── Provided material
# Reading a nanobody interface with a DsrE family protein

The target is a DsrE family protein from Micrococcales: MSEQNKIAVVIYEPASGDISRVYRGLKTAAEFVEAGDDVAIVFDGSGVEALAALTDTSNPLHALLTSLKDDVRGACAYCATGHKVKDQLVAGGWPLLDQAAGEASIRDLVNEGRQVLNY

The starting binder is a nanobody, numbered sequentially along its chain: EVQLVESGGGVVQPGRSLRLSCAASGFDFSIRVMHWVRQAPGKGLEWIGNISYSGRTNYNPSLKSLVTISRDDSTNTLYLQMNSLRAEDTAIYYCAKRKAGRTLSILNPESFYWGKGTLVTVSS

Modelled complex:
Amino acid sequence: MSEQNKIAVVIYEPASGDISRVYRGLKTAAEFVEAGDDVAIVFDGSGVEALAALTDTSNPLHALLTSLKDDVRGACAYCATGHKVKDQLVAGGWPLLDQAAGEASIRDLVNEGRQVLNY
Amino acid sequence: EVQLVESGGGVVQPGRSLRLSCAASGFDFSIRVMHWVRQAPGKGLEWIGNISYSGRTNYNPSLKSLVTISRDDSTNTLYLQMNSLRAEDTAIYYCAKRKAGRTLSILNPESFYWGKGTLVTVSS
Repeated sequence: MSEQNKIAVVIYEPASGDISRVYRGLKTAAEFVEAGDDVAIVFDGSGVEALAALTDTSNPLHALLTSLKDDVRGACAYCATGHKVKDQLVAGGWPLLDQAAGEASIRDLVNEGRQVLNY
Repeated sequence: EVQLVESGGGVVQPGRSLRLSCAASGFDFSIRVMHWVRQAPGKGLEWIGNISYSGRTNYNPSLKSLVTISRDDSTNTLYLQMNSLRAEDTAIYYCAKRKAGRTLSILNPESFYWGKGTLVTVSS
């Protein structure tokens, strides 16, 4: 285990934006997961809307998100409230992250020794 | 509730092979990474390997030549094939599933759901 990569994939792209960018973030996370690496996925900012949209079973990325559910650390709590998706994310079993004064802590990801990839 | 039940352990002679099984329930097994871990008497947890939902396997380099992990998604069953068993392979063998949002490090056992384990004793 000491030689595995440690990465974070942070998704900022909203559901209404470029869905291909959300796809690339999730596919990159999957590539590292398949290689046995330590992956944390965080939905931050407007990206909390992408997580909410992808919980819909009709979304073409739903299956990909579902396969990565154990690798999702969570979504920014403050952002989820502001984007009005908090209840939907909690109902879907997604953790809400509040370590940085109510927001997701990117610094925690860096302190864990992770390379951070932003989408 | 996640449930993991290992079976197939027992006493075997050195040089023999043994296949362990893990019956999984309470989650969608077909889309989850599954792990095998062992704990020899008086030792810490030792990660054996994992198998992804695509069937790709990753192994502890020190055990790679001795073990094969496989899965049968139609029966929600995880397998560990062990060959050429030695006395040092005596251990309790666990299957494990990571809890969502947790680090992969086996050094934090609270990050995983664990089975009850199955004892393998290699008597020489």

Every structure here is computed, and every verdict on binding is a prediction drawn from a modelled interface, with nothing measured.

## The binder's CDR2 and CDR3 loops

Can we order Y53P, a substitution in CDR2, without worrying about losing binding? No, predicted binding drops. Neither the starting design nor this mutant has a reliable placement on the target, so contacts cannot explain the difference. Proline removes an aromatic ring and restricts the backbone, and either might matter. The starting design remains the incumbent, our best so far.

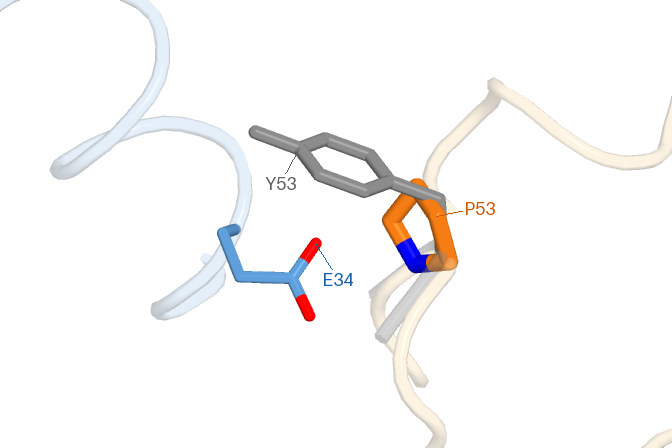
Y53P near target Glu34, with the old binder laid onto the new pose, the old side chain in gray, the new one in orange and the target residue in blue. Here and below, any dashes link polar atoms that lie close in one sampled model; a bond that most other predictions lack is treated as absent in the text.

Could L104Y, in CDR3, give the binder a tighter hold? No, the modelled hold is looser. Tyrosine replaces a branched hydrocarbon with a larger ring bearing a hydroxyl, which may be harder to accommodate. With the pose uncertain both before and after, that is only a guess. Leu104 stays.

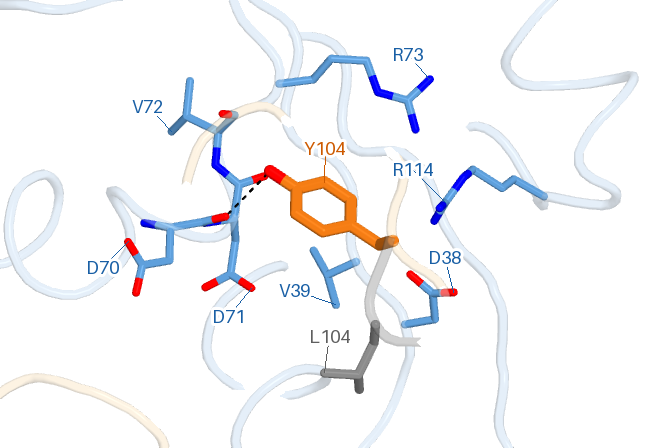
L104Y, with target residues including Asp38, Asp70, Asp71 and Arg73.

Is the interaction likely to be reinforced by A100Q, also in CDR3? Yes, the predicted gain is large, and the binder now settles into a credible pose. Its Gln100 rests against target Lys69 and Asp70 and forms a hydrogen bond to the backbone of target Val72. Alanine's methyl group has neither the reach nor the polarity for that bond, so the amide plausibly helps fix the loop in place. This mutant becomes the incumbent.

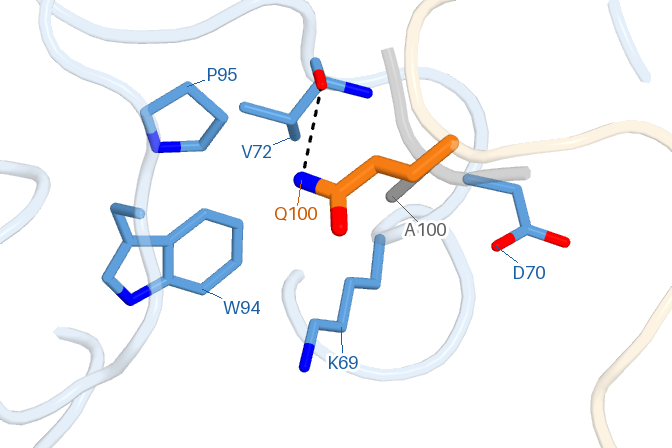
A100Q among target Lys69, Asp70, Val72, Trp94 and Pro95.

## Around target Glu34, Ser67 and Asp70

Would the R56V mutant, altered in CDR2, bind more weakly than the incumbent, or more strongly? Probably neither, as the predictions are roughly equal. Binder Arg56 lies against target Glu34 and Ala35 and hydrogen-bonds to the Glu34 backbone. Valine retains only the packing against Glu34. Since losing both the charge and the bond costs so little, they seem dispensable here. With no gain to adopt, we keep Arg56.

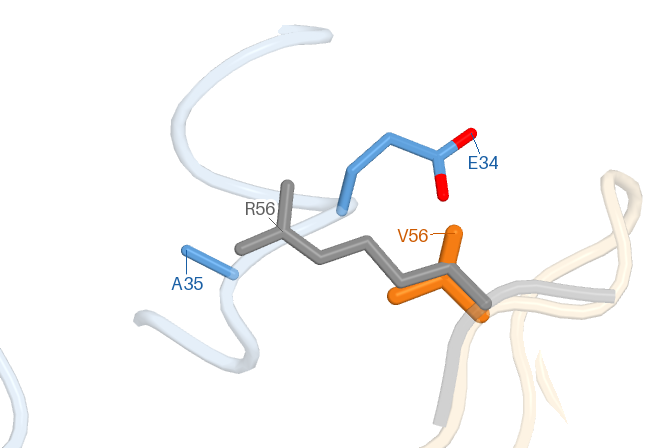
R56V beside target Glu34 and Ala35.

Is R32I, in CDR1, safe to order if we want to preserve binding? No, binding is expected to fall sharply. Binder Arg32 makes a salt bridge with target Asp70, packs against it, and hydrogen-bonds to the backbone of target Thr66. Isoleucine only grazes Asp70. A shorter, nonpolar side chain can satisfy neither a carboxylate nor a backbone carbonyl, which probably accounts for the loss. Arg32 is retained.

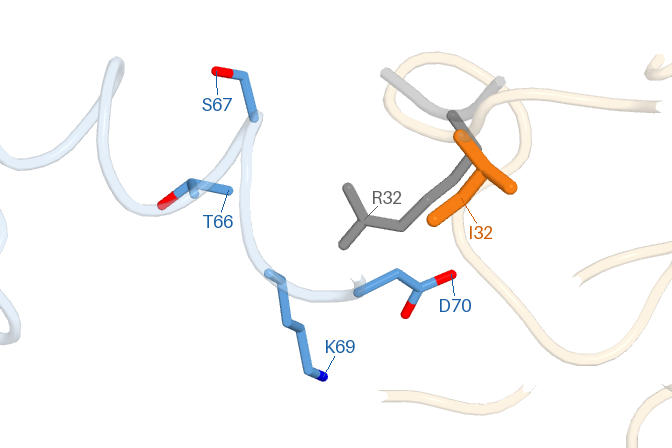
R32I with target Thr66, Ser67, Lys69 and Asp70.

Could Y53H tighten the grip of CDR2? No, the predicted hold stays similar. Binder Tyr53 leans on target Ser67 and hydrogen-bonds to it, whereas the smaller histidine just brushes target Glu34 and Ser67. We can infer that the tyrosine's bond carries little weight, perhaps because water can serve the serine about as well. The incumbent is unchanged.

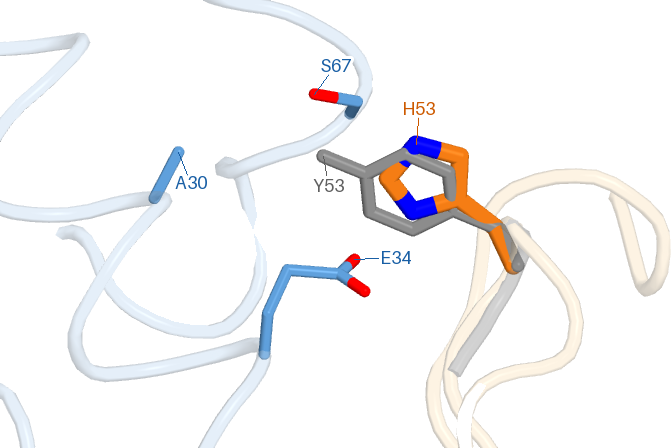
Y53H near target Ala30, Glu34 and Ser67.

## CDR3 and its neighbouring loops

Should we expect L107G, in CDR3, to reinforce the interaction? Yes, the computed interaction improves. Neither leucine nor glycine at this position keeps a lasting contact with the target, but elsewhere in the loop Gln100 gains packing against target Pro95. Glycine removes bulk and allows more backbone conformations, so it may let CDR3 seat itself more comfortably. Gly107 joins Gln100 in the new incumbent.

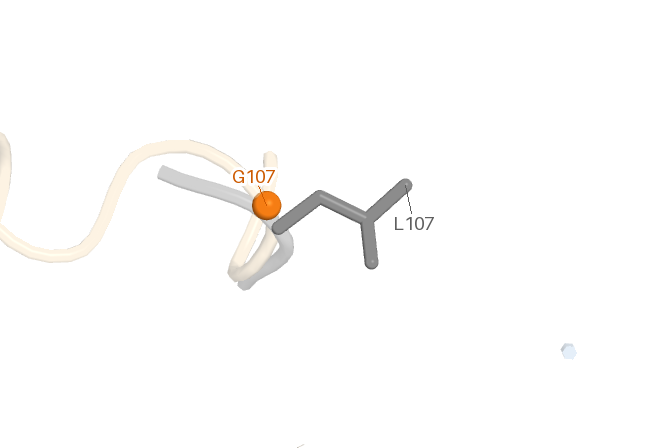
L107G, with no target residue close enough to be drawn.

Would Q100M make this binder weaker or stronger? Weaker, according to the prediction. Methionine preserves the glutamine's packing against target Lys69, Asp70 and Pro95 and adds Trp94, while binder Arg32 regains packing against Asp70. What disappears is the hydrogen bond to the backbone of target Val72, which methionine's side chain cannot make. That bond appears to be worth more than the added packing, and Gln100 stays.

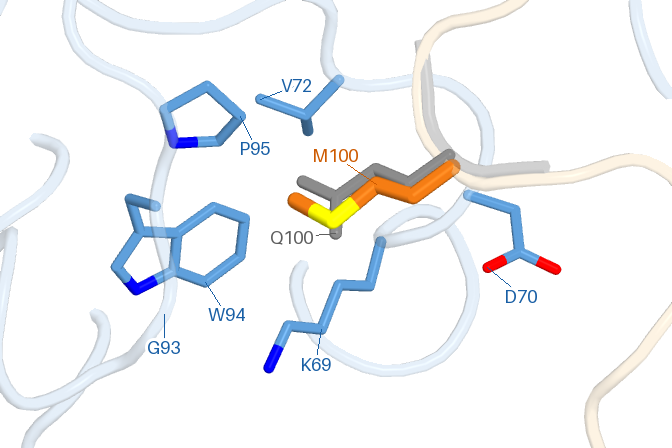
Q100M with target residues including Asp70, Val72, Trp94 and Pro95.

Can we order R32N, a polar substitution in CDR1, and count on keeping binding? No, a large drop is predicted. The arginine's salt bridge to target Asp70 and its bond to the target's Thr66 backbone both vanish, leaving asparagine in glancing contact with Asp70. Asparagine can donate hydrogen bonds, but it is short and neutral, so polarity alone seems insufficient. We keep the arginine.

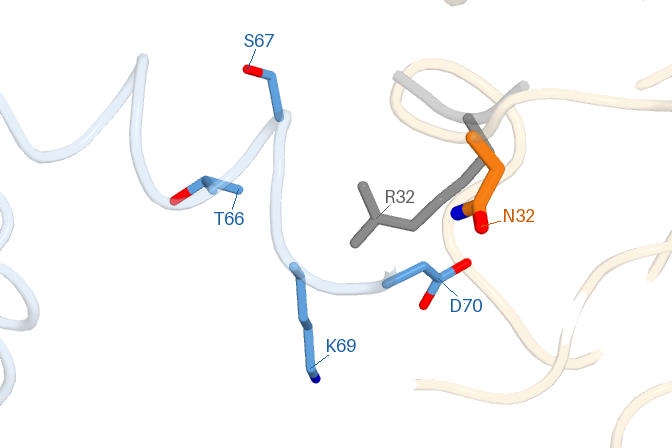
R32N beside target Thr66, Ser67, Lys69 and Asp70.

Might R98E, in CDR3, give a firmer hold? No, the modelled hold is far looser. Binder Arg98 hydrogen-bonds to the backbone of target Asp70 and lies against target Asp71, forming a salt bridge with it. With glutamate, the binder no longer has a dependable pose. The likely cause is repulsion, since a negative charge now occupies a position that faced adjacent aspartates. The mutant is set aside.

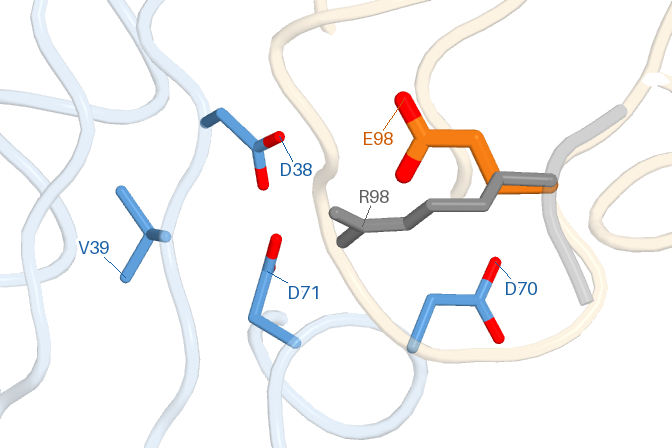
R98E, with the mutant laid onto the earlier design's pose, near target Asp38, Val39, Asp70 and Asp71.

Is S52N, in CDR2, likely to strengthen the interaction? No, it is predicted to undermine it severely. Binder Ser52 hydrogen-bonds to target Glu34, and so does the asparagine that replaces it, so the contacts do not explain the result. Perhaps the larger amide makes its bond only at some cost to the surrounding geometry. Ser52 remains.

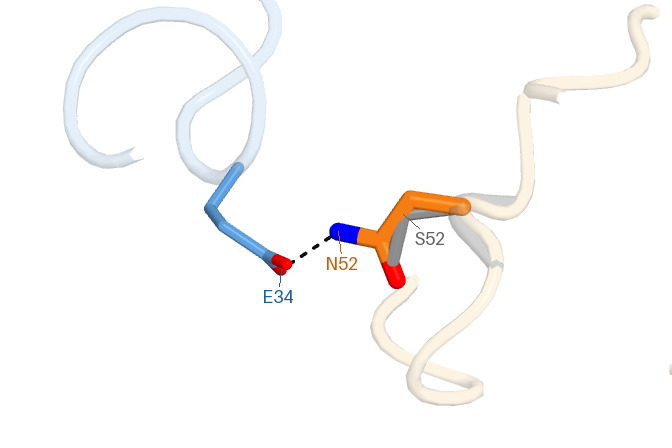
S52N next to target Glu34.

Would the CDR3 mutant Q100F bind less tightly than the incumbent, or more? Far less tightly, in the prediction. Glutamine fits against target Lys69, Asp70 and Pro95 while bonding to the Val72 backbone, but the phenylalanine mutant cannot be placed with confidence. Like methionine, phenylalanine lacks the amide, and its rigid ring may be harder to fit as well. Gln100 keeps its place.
────
── Provided material
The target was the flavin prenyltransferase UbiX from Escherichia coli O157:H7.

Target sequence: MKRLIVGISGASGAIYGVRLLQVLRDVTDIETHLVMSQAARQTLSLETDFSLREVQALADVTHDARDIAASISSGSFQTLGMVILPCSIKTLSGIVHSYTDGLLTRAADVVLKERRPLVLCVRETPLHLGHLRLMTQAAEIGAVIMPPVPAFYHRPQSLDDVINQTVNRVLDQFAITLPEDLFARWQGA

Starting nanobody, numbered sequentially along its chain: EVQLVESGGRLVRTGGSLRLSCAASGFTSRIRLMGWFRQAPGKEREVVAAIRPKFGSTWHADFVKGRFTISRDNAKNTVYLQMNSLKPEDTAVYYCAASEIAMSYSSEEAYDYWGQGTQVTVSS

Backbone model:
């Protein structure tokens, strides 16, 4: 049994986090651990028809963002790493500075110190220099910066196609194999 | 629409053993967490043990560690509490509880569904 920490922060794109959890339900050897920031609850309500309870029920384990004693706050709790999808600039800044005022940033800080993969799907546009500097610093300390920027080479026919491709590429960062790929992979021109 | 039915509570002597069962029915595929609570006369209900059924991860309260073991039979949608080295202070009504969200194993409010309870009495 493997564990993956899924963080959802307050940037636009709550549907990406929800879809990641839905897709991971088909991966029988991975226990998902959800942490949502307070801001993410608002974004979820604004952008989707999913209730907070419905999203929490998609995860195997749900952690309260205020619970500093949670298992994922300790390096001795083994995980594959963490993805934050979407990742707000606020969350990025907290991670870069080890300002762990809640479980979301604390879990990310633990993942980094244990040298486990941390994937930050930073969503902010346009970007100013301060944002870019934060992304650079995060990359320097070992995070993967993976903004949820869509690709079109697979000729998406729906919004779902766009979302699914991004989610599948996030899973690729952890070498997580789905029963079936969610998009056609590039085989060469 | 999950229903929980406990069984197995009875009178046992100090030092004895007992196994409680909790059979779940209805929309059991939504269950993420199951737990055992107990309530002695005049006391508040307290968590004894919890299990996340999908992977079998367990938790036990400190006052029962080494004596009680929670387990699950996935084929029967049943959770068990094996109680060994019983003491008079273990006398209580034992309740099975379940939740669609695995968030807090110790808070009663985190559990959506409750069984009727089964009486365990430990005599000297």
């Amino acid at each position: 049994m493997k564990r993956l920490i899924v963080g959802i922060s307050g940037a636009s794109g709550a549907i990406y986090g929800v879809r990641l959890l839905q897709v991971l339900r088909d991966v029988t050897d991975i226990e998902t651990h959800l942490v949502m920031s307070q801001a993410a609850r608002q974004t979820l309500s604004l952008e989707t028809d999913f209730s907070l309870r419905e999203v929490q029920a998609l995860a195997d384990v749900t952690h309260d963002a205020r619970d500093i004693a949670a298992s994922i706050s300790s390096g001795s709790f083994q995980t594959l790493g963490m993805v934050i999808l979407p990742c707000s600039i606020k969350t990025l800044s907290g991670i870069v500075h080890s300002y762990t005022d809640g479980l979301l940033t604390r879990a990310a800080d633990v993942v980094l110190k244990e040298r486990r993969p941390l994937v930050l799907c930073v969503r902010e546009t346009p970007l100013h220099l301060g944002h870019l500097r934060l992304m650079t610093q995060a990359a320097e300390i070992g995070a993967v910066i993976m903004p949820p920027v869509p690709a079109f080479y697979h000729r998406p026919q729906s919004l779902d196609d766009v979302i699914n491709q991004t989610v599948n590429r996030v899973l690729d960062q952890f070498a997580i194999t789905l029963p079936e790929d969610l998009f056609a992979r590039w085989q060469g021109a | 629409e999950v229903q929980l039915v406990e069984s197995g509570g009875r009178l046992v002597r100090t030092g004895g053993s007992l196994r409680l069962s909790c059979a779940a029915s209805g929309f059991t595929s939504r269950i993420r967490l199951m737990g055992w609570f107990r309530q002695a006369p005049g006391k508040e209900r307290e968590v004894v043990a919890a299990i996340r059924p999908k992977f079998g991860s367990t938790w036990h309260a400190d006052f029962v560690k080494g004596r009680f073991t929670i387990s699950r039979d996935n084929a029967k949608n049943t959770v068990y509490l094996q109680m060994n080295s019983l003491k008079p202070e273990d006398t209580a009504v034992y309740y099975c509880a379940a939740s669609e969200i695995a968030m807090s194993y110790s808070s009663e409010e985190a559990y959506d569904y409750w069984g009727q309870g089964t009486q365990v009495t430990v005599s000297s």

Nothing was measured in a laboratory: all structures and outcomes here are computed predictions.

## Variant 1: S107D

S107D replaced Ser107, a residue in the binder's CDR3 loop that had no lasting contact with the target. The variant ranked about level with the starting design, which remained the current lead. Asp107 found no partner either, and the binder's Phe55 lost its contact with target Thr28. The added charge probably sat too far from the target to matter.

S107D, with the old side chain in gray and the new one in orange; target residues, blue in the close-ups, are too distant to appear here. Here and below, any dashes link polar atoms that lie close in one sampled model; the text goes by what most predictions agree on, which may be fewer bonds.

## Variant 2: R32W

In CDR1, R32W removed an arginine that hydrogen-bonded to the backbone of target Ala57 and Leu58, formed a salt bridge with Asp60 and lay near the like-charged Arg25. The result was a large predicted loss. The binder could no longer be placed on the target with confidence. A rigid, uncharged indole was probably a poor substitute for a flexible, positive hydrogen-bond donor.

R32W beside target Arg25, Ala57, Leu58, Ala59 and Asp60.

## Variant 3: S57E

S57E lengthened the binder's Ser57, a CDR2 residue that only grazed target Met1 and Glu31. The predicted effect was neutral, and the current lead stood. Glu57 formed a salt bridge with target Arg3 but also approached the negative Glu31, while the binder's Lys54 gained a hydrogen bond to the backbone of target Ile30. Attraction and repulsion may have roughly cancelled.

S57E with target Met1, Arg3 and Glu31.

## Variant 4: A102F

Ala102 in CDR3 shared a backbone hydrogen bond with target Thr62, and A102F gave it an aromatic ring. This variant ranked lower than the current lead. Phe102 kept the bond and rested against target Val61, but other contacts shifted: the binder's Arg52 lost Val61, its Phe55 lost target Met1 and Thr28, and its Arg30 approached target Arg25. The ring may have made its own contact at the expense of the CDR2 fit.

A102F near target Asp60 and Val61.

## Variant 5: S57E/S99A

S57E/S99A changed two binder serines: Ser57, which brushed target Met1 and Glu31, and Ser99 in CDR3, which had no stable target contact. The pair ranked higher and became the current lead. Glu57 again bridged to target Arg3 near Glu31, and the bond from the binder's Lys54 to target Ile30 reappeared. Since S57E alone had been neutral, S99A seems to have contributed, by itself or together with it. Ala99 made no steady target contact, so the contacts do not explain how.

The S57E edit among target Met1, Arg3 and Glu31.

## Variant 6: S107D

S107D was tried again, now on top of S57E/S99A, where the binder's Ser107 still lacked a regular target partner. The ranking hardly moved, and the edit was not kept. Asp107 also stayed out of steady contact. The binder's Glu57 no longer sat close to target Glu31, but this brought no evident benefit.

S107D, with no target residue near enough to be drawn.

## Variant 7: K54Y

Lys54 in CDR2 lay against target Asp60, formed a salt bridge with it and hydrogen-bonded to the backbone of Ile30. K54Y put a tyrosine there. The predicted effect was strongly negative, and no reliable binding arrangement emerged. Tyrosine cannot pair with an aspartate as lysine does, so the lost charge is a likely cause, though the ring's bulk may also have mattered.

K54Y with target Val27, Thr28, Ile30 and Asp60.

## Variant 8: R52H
────
── Provided material
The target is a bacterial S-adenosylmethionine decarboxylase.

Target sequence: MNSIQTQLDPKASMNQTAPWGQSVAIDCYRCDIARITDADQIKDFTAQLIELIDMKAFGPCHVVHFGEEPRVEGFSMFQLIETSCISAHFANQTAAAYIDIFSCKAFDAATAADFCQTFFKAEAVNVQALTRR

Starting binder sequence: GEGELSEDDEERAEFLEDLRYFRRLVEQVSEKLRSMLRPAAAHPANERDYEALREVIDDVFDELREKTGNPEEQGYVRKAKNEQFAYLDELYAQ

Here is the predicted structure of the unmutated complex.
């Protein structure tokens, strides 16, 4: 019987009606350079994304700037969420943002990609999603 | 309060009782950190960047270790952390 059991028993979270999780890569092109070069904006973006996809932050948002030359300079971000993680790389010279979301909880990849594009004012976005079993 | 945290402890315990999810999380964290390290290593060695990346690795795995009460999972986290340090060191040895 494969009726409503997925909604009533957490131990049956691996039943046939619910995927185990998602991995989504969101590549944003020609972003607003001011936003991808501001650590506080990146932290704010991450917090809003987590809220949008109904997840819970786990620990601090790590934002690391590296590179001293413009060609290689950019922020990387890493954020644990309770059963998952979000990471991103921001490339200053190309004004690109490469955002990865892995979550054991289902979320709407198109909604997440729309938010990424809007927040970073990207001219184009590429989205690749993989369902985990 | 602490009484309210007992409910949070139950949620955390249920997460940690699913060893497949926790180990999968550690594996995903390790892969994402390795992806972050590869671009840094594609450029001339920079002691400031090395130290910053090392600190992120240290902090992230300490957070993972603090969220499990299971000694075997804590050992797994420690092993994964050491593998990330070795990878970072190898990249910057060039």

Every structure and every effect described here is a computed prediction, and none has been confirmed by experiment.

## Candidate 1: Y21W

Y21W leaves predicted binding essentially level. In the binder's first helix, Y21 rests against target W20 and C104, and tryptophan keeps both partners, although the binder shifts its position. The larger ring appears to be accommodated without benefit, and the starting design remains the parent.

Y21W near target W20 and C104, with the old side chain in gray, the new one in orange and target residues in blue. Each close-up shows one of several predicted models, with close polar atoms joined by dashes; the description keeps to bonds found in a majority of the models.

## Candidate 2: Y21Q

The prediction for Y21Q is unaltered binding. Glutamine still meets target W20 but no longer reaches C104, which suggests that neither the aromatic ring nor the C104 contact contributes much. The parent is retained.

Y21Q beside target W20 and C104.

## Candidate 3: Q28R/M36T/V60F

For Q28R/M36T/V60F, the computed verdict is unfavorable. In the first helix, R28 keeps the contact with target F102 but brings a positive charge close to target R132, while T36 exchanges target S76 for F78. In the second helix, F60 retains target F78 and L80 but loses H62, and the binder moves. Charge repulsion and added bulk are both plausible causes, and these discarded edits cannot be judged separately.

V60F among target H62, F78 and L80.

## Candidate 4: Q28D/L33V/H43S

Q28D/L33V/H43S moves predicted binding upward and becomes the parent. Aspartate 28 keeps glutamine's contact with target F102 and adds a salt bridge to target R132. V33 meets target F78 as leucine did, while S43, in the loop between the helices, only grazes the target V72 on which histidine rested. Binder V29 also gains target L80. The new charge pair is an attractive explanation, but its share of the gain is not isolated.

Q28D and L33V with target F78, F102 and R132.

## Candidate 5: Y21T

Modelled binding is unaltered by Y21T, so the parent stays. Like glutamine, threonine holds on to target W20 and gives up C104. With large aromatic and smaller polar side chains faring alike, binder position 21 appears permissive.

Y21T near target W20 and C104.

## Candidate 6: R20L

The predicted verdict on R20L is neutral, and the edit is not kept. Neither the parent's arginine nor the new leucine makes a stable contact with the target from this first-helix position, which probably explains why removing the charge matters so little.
────
* **What is being asked**
Set down, exactly as they stand above, the lines starting with the line with "# Reading a" and going on through the line with "The target is a DsrE", and no others.

* **Task response**
# Reading a nanobody interface with a DsrE family protein

The target is a DsrE family protein from Micrococcales: MSEQNKIAVVIYEPASGDISRVYRGLKTAAEFVEAGDDVAIVFDGSGVEALAALTDTSNPLHALLTSLKDDVRGACAYCATGHKVKDQLVAGGWPLLDQAAGEASIRDLVNEGRQVLNY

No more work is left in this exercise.